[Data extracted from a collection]
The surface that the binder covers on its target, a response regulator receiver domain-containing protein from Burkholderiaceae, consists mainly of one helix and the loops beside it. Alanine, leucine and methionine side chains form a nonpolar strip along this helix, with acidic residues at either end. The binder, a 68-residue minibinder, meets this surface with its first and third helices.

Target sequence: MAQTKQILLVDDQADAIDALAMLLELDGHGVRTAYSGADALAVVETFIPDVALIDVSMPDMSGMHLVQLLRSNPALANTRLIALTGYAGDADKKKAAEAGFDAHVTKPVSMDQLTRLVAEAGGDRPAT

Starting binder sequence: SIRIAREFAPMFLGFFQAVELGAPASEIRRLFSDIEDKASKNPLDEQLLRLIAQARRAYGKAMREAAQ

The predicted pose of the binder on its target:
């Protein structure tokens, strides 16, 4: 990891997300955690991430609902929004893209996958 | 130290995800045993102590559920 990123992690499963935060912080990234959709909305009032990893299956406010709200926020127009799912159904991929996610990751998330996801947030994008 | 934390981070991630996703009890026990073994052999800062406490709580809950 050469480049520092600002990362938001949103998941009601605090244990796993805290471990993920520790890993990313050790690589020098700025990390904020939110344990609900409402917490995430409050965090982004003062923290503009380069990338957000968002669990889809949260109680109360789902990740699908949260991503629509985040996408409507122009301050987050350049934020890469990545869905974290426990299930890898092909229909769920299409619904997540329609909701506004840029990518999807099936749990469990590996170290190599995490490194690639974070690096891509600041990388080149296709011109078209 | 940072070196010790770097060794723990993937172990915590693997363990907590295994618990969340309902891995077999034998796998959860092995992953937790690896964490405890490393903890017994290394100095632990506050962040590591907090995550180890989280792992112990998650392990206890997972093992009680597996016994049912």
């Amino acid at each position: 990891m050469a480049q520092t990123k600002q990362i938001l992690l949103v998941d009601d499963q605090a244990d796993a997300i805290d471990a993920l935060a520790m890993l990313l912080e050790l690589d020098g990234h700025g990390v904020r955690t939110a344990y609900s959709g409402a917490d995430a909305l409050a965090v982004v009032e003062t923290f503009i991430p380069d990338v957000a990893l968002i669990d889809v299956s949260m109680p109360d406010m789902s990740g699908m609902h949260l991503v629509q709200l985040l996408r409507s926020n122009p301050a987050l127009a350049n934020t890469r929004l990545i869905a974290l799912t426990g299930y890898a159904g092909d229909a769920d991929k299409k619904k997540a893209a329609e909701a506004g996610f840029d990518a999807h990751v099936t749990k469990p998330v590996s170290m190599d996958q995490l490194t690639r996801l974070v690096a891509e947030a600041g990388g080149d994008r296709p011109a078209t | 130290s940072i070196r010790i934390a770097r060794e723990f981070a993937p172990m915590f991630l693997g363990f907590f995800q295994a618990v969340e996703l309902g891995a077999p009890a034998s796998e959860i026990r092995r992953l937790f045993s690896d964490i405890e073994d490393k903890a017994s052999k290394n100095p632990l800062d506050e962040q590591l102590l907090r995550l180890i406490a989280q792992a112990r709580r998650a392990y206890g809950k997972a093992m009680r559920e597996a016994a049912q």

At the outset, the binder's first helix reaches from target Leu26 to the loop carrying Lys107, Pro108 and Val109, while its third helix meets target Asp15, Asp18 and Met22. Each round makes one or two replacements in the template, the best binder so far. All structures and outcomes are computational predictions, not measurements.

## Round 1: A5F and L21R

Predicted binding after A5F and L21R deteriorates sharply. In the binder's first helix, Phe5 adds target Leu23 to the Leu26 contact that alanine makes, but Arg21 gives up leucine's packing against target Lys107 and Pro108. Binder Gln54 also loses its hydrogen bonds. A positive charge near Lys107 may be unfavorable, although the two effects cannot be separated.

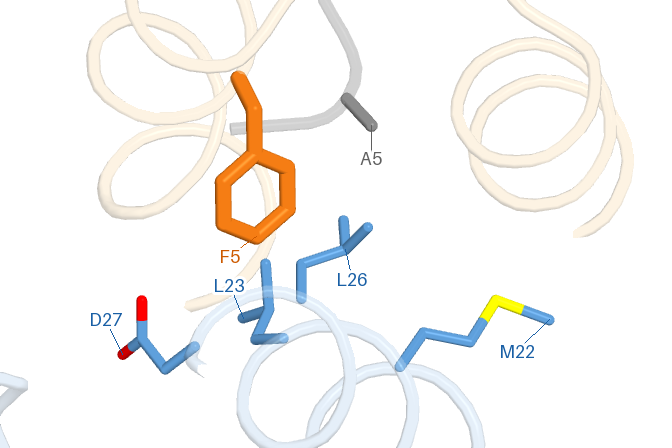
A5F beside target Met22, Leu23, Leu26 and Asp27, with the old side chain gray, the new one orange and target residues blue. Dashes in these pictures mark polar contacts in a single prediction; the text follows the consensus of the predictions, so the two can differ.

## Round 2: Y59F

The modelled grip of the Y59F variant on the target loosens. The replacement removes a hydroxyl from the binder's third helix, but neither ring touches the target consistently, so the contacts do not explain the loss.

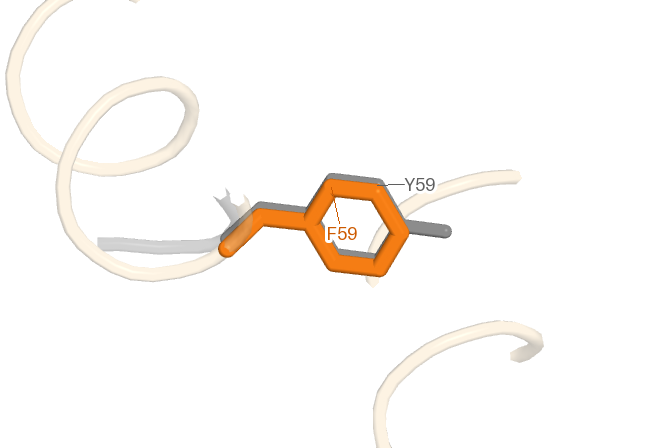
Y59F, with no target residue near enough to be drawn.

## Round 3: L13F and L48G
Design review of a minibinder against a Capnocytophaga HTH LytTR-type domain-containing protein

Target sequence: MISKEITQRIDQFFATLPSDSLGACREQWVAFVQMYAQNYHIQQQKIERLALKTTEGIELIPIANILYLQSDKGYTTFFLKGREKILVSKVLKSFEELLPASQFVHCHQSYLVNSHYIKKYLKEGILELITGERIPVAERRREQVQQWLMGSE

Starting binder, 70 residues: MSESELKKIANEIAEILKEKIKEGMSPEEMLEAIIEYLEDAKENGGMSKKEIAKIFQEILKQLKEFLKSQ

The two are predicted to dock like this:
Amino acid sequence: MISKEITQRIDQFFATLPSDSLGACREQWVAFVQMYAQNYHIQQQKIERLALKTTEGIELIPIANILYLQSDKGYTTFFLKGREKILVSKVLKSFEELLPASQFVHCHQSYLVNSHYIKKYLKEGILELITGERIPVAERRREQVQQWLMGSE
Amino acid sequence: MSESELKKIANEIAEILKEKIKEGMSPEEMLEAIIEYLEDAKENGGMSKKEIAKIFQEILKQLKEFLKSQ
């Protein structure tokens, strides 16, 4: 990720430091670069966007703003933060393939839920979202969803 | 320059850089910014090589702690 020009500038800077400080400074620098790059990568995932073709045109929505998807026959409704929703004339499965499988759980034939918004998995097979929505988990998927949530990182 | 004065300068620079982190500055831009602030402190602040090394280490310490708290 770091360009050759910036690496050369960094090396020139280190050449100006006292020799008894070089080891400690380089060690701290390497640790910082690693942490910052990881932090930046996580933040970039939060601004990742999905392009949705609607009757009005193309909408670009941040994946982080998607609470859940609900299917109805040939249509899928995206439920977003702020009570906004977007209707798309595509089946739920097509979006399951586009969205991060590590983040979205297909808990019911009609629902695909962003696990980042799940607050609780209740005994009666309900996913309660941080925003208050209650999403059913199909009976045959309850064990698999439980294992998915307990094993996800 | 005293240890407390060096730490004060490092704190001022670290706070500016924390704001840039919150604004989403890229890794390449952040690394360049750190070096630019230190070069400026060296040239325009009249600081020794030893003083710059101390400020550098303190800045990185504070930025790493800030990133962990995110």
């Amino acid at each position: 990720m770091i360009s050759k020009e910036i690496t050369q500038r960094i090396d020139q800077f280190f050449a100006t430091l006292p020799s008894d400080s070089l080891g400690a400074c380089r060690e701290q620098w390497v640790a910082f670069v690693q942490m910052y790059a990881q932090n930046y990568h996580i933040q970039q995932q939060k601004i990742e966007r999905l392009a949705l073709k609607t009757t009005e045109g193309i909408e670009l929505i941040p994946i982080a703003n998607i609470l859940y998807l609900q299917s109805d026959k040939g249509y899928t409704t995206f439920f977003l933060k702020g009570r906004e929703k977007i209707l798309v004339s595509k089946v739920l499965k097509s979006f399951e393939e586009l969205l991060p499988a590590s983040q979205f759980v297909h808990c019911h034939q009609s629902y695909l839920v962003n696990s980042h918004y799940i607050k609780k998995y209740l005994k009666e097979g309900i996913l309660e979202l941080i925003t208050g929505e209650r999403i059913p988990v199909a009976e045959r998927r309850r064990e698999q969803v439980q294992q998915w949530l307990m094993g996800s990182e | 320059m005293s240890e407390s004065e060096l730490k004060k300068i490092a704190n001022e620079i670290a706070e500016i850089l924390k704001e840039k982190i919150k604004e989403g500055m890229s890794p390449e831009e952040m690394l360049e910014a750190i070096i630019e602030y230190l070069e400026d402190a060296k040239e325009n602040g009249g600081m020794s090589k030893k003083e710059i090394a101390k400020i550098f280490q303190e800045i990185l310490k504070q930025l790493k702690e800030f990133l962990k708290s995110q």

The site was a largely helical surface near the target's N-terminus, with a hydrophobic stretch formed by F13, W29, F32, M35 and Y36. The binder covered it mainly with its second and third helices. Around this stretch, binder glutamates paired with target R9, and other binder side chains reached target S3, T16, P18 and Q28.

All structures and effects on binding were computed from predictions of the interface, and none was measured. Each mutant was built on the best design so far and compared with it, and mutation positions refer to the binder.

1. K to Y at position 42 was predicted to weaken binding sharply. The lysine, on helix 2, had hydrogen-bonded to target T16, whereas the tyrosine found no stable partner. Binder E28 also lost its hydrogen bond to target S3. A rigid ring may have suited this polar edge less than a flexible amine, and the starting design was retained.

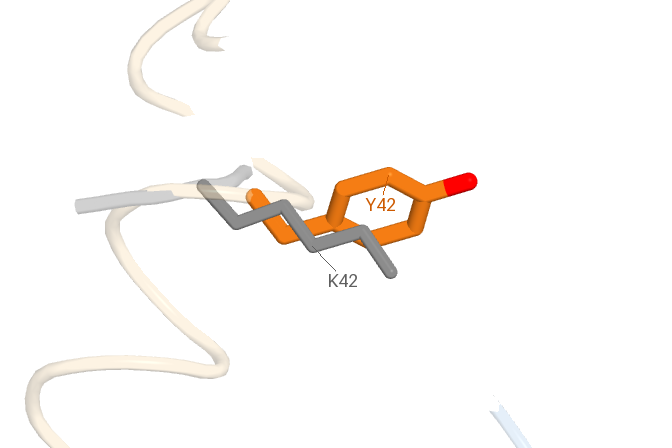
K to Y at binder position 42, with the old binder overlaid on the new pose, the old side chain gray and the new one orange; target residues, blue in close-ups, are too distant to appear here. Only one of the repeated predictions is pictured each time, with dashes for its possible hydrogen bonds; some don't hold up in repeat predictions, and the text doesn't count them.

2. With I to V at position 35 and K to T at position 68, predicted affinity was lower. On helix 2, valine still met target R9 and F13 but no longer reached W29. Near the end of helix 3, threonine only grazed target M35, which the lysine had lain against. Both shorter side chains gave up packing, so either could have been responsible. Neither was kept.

## [TASK DIRECTIONS]
From the records above, pick out and copy each line holding the word "minibinder".

## [RESPONSE AREA]
The surface that the binder covers on its target, a response regulator receiver domain-containing protein from Burkholderiaceae, consists mainly of one helix and the loops beside it. Alanine, leucine and methionine side chains form a nonpolar strip along this helix, with acidic residues at either end. The binder, a 68-residue minibinder, meets this surface with its first and third helices.
Design review of a minibinder against a Capnocytophaga HTH LytTR-type domain-containing protein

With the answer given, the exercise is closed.